Lawmakers were considering the questions as recently as November, when Sen. Joni Ernst of Iowa, who founded the Senate's DOGE caucus, said changing the makeup of the coin could save significant money.
Material costs are largely to blame for the penny's high cost. While the coins were originally pure copper, they've been nearly 98% zinc since 1982 per JM Bullion. But zinc isn't as cheap as it once was. According to the US Mint's 2023 report, the penny's unit cost increased by 12.9%, the most of any other coin.
Fewer people are using cash at all in recent years, according to the Federal Reserve's 2024 report on consumer payments. While the report doesn't break down penny usage, it found that 16% of payments in 2023 were made in cash, down from 18% the year before.
It's not clear from one post if DOGE plans to officially take on eliminating the penny — and Musk's group alone doesn't have the power to get rid of the coin.

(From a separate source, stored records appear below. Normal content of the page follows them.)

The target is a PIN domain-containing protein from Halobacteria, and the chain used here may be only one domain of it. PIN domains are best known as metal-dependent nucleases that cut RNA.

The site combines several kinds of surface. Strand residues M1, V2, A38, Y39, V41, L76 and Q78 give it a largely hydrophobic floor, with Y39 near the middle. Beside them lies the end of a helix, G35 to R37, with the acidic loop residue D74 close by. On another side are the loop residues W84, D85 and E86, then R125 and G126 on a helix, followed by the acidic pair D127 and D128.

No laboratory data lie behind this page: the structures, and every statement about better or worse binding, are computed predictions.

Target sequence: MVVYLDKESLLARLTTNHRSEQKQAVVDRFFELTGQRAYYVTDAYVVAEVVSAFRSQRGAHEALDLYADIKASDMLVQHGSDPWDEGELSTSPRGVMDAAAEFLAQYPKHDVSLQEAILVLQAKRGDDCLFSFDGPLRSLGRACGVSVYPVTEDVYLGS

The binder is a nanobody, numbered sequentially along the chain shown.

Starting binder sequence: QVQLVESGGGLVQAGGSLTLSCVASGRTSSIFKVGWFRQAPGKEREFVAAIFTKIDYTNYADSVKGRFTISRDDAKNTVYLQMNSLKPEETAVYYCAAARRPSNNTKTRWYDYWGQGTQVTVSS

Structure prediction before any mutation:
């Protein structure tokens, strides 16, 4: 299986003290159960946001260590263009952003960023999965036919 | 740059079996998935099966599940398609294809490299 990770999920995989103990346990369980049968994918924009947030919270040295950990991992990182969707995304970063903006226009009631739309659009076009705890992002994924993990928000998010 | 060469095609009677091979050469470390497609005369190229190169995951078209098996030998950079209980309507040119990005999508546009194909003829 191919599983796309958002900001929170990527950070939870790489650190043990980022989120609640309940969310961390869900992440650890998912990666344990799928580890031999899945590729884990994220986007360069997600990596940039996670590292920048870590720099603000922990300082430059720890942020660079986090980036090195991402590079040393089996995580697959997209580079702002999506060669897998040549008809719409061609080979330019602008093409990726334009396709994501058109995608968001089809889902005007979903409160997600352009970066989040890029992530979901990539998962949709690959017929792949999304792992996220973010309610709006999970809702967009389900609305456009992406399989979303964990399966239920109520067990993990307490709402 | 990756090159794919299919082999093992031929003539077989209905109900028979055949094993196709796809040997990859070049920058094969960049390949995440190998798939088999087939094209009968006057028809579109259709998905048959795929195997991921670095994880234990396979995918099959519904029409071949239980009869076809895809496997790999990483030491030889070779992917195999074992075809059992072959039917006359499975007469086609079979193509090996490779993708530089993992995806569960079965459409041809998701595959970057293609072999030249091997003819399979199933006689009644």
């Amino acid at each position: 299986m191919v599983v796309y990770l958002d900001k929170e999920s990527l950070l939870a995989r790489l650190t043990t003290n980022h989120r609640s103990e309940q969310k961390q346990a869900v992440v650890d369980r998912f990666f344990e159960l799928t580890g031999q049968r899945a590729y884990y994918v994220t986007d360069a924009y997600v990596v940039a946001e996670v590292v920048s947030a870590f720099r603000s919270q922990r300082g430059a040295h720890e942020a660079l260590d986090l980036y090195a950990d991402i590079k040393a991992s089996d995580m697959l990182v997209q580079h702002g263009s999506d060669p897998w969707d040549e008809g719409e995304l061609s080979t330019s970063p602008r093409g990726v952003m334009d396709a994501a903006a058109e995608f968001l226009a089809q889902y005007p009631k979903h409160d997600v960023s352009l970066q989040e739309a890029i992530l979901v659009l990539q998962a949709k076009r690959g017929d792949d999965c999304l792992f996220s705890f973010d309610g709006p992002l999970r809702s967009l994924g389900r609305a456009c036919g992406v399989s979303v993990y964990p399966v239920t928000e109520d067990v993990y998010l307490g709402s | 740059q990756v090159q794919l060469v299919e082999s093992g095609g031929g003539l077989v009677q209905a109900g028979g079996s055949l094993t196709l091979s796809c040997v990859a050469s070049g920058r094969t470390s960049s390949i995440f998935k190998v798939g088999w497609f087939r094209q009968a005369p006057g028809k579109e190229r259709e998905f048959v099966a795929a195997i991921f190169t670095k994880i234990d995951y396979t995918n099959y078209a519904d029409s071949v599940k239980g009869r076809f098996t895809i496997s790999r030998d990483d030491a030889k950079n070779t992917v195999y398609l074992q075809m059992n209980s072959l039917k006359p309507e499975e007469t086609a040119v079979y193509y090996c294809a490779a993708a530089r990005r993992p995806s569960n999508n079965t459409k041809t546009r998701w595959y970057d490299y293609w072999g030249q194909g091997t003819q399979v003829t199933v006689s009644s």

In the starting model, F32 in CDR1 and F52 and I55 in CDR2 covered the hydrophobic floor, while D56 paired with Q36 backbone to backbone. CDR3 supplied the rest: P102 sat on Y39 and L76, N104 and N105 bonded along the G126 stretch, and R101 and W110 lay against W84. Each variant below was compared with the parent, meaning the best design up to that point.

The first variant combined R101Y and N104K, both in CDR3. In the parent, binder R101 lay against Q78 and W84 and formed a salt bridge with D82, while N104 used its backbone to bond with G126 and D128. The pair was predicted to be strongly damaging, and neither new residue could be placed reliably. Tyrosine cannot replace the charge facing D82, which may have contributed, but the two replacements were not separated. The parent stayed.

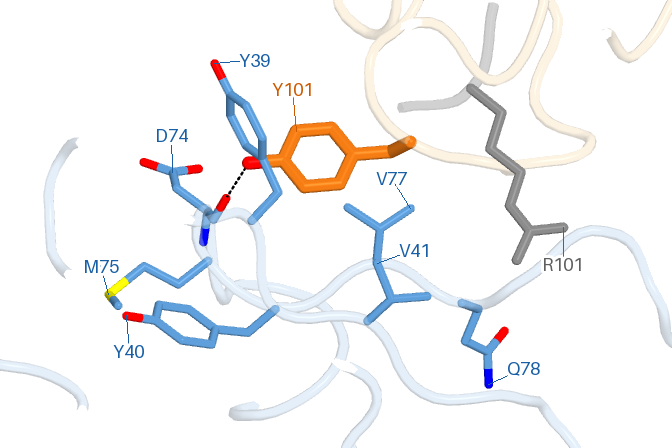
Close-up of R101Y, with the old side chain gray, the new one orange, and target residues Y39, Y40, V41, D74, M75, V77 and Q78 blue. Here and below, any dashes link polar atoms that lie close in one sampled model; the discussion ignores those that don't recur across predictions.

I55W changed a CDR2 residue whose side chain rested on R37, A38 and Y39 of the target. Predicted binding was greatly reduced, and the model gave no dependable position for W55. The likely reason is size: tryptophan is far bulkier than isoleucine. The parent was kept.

Congress would need to pass a law stopping the distribution of the coin or, in theory, the Treasury secretary could decide that the nation didn't need to make any more.
Other countries, including Canada and Sweden, have stopped producing their pennies, and the US ditched its half-cent coin in 1857. Data for Progress, a progressive think tank, found in a 2022 survey that 58% of respondents think the government should stop producing new pennies.
When President Donald Trump came into office on Monday, he signed an Executive Order that situated DOGE as an agency inside the government and limited its scope to updating the federal government's IT systems. By posting about the penny, DOGE seems to be signaling it plans to give its two cents on far more than software issues.